刘 薇, 张鹏宇, 吴 娜
1. 中国国家博物馆文保院, 北京 100079 2. 金属文物保护国家文物局重点科研基地(中国国家博物馆), 北京 100079
铜质文物在埋藏及保存过程中受到土壤、 水、 二氧化碳、 氧气、 盐类及温湿度、 空气污染物等因素的作用而发生腐蚀劣化, 导致其表面有多种锈蚀产物覆盖。 博物馆环境下较为常见的铜锈蚀产物包括铜的氧化物、 氯化物、 硫化物、 碱式碳酸盐、 碱式氯化物、 碱式硫酸盐、 碱式硝酸盐、 碱式磷酸盐、 有机酸盐, 锡的氧化物, 铅的氧化物等[1]。 不同种类的锈蚀产物对铜质文物的保存有不同影响, 一般可将其分为化学稳定型和不稳定型两类。 稳定型锈蚀在一般保存环境下不会造成器物的进一步锈蚀[2], 而不稳定锈蚀易转化为其他锈蚀或引发新的腐蚀过程, 从而影响器物的整体稳定性。 对具有不同稳定性锈蚀的铜质文物, 需采取不同的预防性和主动性保护方法。 各类锈蚀中最受文物保护人员关注的是铜的氯化物, 一般包括氯化亚铜(CuCl)和碱式氯化铜[Cu2(OH)3Cl](包括氯铜矿、 斜氯铜矿和羟氯铜矿)及更加复杂的复合阴离子矿物副氯铜矿[3]。 这些含氯锈蚀产物一般与“青铜病”有关。 “青铜病”是由氯离子与水和氧气发生反应形成的一种快速自循环腐蚀现象, 对铜质文物的整体保存造成很大威胁[1]。 因此, 这几类含氯锈蚀是判断铜质文物是否存在“青铜病”的重要指标, 对其进行准确判断和定位是开展铜质文物保护工作的重要基础。

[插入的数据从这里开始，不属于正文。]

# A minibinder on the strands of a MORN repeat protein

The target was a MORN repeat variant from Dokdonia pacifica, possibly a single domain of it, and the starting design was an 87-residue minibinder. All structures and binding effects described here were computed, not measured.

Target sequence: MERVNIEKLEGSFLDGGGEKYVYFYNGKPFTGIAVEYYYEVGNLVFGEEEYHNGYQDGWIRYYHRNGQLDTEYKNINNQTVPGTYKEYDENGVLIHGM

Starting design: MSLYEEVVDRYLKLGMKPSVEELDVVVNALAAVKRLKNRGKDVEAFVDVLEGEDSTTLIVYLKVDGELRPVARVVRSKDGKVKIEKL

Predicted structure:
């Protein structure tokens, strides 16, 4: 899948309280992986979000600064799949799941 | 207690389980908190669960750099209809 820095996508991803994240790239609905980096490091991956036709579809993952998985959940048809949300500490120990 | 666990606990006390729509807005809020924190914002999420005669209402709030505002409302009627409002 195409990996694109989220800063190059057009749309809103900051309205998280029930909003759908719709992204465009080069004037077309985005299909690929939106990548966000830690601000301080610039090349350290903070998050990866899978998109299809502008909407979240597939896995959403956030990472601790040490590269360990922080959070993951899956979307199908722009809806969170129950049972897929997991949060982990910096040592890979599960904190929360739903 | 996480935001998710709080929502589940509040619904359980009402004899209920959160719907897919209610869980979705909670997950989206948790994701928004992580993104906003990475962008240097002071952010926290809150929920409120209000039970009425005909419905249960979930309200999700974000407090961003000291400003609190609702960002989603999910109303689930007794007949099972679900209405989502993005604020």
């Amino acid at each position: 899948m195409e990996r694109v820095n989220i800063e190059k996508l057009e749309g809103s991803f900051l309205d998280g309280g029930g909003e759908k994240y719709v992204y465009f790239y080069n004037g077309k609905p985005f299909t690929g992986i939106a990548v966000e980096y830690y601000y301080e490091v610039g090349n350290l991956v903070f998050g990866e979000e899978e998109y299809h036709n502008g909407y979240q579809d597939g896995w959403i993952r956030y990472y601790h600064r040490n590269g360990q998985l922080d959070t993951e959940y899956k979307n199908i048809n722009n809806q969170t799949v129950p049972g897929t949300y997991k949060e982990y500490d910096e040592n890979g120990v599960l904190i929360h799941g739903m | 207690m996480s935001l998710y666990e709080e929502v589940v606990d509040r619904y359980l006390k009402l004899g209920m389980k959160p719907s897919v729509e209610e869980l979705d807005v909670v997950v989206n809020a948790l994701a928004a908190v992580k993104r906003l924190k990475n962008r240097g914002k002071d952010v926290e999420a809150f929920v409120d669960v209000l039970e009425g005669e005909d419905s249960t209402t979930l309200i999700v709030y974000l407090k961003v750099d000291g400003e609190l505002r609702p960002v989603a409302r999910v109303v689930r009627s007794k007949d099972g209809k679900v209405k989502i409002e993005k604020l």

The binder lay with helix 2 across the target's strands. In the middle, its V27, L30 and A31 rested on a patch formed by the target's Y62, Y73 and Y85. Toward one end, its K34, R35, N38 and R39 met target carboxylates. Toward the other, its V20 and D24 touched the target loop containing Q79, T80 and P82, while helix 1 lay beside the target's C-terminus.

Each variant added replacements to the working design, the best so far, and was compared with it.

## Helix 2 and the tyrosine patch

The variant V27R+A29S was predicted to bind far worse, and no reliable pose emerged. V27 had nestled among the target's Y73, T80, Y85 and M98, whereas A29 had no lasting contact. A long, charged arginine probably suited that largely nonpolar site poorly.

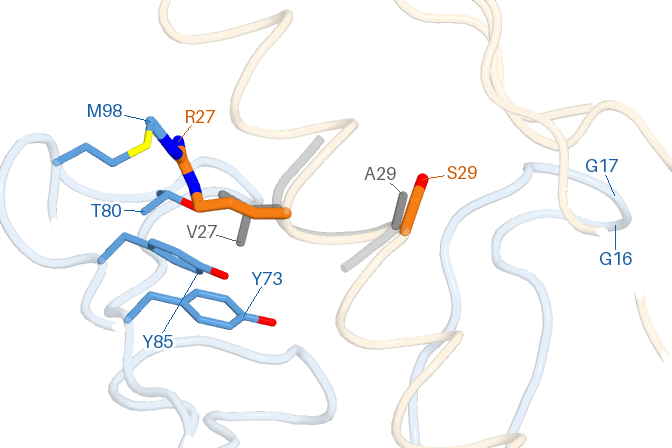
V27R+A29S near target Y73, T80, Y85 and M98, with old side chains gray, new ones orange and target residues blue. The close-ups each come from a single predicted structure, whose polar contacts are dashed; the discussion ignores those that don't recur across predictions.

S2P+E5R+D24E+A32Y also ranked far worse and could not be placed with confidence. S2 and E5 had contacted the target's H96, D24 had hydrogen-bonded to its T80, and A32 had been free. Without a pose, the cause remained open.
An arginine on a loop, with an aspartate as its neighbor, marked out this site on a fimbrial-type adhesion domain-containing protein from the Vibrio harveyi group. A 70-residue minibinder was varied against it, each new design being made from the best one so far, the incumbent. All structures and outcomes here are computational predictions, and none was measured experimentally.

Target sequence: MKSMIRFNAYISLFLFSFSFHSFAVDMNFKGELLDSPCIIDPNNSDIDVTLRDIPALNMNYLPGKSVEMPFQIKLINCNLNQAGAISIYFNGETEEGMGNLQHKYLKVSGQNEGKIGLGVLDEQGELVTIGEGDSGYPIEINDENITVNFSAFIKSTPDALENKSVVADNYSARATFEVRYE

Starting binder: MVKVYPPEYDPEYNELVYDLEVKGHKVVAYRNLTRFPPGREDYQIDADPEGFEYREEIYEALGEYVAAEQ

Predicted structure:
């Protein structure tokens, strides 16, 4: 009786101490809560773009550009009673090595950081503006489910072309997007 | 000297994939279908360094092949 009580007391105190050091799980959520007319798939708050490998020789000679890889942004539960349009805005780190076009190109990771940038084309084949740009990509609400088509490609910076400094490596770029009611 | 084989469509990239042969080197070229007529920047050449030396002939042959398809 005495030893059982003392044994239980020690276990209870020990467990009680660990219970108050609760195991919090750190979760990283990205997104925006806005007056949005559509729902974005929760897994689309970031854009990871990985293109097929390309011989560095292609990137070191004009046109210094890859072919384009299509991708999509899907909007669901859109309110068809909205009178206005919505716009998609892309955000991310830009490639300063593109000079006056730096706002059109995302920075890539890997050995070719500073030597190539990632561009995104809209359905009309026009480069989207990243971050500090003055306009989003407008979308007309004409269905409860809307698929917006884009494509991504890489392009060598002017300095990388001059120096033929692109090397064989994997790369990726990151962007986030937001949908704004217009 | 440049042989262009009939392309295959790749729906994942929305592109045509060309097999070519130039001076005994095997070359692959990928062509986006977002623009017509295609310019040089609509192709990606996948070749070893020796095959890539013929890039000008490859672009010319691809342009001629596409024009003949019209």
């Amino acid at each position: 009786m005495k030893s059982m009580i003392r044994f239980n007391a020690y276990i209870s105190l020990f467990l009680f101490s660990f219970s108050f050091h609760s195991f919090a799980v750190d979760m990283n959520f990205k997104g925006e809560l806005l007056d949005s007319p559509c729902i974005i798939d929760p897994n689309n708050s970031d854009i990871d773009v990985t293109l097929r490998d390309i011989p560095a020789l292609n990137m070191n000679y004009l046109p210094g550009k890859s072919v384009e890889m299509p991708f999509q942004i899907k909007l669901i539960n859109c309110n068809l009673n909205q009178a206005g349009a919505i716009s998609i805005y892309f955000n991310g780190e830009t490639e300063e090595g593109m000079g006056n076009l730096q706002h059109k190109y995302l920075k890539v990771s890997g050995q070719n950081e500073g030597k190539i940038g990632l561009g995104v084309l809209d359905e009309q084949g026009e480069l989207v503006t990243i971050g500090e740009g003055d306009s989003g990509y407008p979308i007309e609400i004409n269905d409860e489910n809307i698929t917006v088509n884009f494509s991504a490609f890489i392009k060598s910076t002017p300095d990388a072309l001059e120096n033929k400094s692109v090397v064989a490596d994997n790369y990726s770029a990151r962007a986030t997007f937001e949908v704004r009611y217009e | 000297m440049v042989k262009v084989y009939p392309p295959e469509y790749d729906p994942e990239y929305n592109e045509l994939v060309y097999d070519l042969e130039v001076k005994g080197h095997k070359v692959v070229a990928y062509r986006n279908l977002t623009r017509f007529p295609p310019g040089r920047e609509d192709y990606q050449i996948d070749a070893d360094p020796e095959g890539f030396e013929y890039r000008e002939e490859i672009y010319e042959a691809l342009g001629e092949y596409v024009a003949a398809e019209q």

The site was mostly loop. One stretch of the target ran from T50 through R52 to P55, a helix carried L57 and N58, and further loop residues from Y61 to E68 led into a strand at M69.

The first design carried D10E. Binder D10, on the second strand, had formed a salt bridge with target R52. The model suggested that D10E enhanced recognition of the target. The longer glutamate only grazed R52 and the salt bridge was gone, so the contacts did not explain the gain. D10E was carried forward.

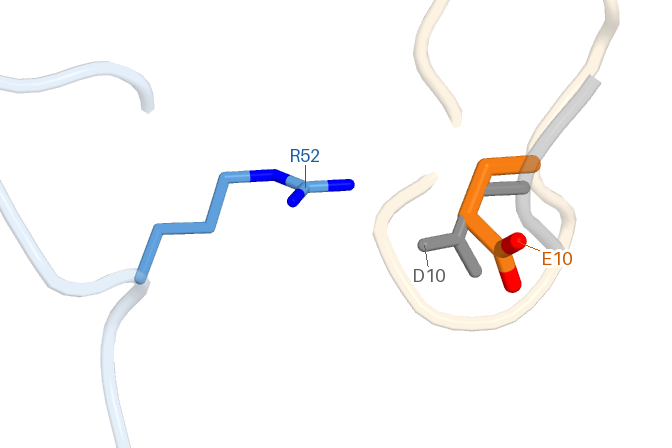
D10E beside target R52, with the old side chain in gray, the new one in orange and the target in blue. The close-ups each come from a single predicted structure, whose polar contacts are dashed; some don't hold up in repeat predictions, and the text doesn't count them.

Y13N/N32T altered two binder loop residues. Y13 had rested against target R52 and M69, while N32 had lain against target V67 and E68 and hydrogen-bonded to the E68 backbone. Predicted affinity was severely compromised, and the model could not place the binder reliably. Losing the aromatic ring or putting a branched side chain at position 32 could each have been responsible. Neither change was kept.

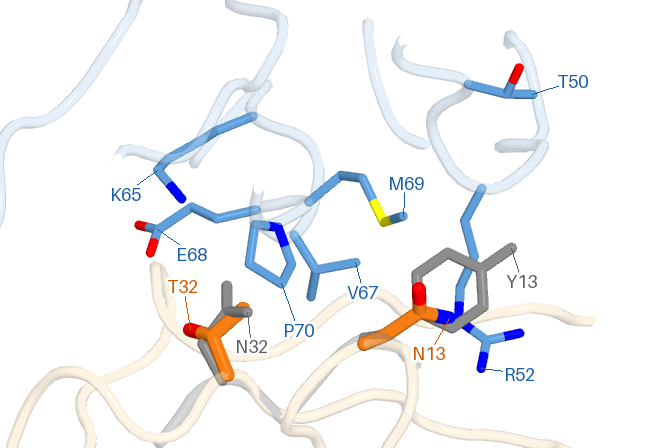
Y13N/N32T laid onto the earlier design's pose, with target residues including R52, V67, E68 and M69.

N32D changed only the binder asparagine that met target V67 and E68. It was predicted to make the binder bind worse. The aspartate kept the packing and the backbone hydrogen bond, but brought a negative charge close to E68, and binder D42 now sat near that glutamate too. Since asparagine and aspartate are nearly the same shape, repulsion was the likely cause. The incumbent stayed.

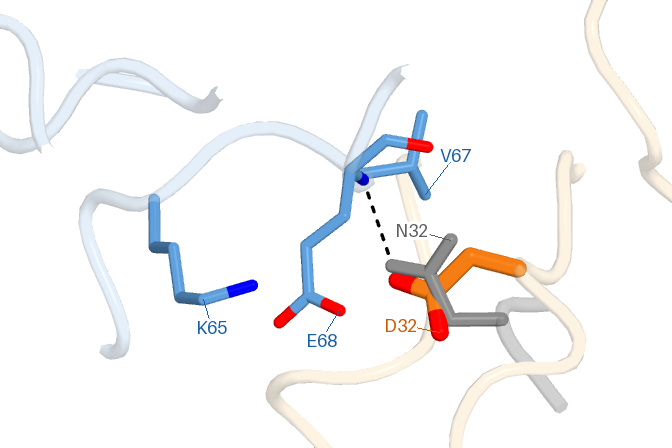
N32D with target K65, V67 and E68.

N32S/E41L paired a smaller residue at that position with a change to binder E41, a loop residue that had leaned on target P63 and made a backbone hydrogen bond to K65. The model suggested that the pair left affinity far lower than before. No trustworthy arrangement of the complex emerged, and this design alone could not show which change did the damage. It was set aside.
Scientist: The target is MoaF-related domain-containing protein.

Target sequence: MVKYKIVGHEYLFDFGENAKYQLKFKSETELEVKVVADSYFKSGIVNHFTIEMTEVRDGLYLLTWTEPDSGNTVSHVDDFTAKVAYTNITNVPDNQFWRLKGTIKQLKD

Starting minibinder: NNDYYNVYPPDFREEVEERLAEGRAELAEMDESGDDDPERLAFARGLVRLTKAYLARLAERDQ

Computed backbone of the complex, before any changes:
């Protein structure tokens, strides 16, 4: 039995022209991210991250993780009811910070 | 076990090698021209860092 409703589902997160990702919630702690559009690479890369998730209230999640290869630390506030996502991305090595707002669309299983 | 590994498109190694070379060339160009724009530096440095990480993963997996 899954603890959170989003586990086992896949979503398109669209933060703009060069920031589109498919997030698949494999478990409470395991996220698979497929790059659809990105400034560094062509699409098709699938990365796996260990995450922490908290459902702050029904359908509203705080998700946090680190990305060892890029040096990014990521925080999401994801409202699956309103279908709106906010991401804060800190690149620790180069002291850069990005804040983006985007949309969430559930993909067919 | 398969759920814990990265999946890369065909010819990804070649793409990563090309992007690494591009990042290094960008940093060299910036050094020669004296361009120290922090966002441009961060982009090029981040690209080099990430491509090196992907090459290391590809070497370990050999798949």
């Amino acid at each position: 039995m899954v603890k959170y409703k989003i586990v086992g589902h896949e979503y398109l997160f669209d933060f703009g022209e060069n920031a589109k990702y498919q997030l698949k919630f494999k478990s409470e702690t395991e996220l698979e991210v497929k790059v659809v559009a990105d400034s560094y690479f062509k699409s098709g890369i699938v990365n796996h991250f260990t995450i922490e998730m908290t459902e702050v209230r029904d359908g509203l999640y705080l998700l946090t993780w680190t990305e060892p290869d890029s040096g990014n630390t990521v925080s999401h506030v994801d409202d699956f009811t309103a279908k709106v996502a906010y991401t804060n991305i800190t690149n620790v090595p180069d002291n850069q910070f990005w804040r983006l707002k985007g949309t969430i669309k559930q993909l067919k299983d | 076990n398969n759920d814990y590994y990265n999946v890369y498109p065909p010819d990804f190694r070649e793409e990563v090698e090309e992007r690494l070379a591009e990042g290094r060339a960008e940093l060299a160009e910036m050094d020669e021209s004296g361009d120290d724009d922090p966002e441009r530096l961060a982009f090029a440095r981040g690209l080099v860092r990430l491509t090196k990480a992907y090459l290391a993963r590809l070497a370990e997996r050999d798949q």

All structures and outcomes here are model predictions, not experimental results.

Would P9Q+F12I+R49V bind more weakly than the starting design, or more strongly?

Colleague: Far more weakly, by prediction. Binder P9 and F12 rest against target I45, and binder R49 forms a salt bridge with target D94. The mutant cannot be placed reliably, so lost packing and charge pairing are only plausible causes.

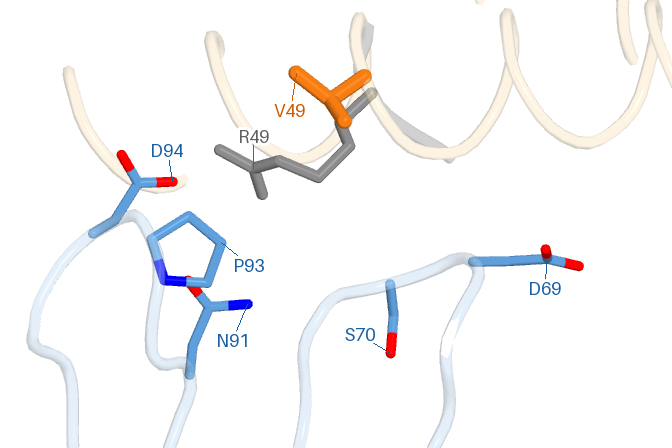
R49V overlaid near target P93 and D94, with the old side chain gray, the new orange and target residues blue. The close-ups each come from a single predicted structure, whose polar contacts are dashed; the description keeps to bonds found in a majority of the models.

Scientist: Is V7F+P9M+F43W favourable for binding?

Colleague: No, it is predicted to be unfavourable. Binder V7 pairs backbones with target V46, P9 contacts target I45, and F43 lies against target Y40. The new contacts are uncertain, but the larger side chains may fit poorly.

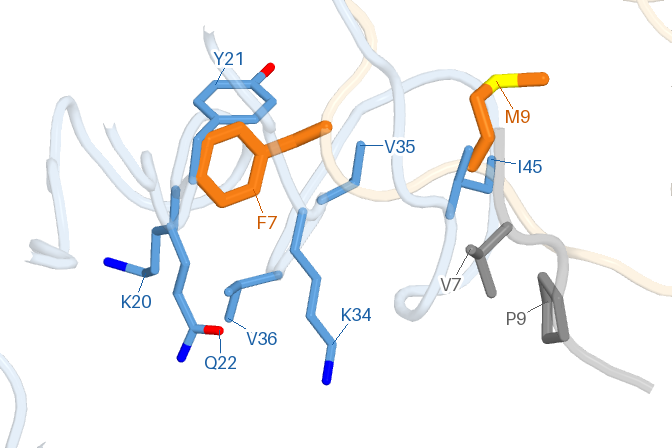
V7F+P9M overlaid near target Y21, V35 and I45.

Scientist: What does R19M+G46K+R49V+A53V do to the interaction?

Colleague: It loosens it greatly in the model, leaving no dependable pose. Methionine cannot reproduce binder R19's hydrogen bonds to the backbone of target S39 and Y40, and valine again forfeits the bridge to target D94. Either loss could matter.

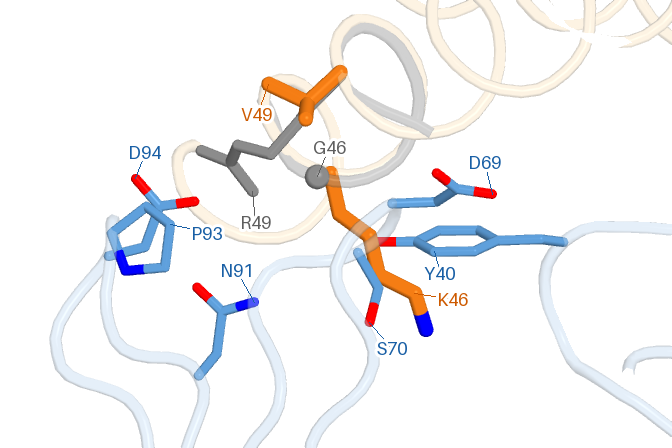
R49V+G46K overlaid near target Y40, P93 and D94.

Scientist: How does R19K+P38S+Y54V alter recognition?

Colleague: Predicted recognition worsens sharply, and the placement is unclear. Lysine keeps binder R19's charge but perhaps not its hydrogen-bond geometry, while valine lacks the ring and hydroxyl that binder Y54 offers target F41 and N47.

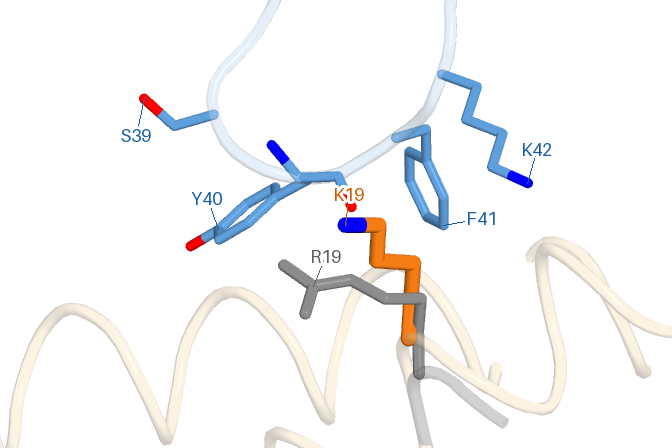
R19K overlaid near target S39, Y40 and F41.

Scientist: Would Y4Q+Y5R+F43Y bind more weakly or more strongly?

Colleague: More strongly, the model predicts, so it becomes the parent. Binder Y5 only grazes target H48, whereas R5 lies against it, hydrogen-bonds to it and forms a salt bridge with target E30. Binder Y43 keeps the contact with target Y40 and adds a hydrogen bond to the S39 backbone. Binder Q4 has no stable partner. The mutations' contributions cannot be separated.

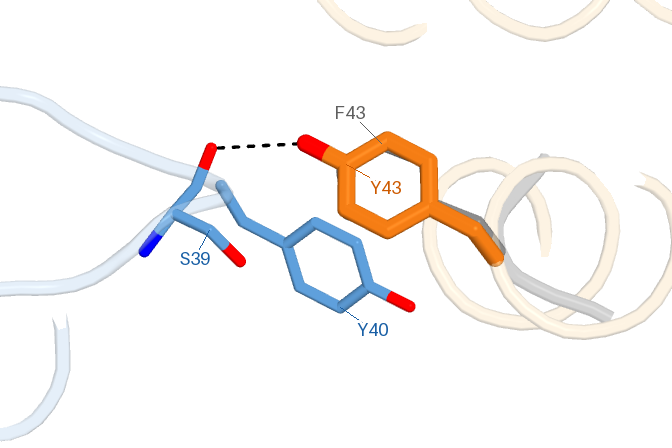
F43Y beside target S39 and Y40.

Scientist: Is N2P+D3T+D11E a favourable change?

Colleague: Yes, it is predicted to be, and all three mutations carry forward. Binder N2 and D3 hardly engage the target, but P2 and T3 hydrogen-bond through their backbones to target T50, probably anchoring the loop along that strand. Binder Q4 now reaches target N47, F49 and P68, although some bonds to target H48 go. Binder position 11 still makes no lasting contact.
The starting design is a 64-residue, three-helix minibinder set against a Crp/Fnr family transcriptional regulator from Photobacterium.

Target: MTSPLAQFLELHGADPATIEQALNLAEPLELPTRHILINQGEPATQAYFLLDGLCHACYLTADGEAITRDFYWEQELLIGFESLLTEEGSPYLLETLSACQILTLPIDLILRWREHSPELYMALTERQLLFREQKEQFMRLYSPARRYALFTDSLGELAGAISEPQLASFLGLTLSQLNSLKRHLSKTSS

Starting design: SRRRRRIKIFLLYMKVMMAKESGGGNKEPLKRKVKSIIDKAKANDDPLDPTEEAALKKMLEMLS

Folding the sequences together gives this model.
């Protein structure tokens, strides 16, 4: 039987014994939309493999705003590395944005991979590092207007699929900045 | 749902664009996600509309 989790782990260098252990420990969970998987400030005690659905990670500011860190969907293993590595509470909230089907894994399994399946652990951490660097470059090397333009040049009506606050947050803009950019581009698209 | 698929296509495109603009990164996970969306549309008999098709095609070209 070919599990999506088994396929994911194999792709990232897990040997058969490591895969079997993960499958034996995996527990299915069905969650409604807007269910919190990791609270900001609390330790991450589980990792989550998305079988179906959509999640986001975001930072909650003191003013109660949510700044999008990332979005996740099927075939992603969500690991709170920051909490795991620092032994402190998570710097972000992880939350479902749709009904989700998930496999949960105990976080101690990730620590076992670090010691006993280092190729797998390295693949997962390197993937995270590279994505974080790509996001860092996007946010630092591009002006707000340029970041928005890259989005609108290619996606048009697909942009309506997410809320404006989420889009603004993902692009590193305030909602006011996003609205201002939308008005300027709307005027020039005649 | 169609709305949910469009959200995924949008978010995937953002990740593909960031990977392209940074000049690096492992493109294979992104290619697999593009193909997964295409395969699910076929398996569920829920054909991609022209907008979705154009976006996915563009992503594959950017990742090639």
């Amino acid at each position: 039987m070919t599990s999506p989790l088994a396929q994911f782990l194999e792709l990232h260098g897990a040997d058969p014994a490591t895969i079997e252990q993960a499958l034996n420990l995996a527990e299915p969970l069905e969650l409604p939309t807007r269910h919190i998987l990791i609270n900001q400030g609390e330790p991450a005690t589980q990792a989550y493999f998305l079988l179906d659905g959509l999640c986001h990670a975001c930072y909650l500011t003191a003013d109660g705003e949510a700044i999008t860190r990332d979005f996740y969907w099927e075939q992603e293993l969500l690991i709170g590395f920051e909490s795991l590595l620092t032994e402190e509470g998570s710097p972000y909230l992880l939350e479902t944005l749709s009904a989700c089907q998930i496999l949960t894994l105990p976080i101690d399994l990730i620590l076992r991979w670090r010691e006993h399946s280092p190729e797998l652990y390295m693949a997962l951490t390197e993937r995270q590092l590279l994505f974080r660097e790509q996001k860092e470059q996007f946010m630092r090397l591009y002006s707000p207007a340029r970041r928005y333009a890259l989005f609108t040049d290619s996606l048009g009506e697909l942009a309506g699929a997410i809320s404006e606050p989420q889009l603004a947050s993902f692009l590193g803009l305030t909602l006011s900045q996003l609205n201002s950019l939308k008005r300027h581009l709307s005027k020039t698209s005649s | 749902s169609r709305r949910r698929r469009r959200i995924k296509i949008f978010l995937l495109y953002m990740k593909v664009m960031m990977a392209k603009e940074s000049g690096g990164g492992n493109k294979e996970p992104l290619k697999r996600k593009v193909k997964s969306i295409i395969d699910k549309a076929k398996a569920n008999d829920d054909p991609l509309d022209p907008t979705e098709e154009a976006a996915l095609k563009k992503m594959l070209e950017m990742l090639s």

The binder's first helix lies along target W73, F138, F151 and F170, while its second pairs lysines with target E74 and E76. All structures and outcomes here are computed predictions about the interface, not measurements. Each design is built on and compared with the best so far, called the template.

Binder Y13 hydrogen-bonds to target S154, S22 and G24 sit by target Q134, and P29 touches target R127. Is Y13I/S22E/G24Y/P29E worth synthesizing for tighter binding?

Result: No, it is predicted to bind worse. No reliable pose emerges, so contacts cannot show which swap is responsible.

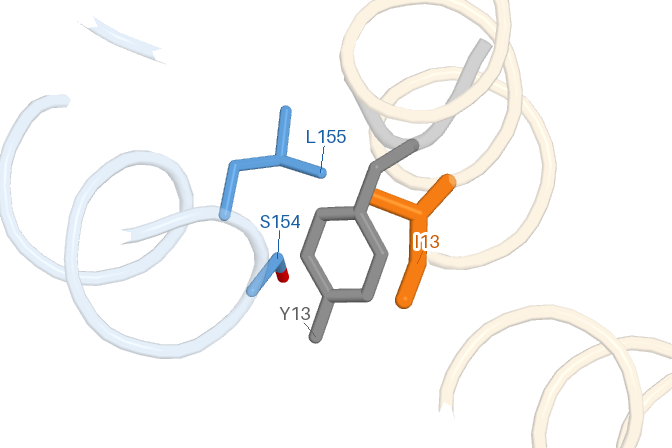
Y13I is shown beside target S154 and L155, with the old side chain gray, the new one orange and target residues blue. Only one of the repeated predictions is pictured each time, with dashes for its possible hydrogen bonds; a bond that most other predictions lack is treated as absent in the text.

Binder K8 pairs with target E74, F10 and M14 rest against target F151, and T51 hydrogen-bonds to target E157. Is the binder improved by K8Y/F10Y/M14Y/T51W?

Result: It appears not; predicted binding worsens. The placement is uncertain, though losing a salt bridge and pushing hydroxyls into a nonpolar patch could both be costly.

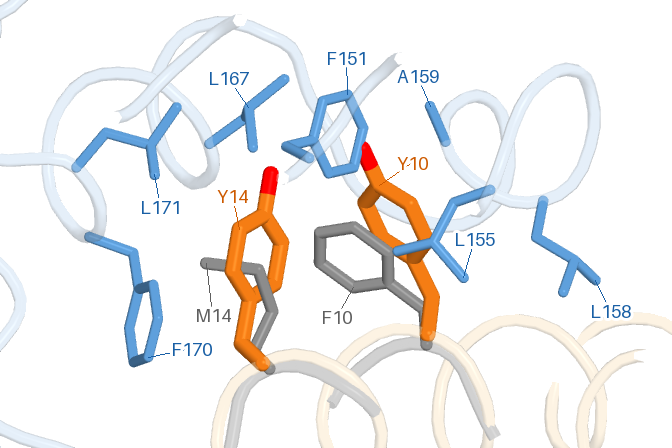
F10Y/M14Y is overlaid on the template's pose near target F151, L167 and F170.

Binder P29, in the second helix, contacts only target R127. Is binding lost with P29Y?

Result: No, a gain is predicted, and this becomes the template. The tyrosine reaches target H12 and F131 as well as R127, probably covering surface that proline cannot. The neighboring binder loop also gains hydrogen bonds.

目前判断铜锈成分和结构的常用检测方法包括扫描电镜能谱、 激光拉曼光谱、 红外光谱、 X射线衍射等。 这些方法虽然能够准确地鉴定锈蚀产物类型, 但大多属于有损或微损方法, 由于获取文物样品困难或取样数量限制、 分析区域过小等原因, 无法有效揭示锈蚀产物的分布情况, 使得与“青铜病”相关的含氯不稳定锈蚀的位置判断成为难题, 影响了铜质文物科学保护方案的制定。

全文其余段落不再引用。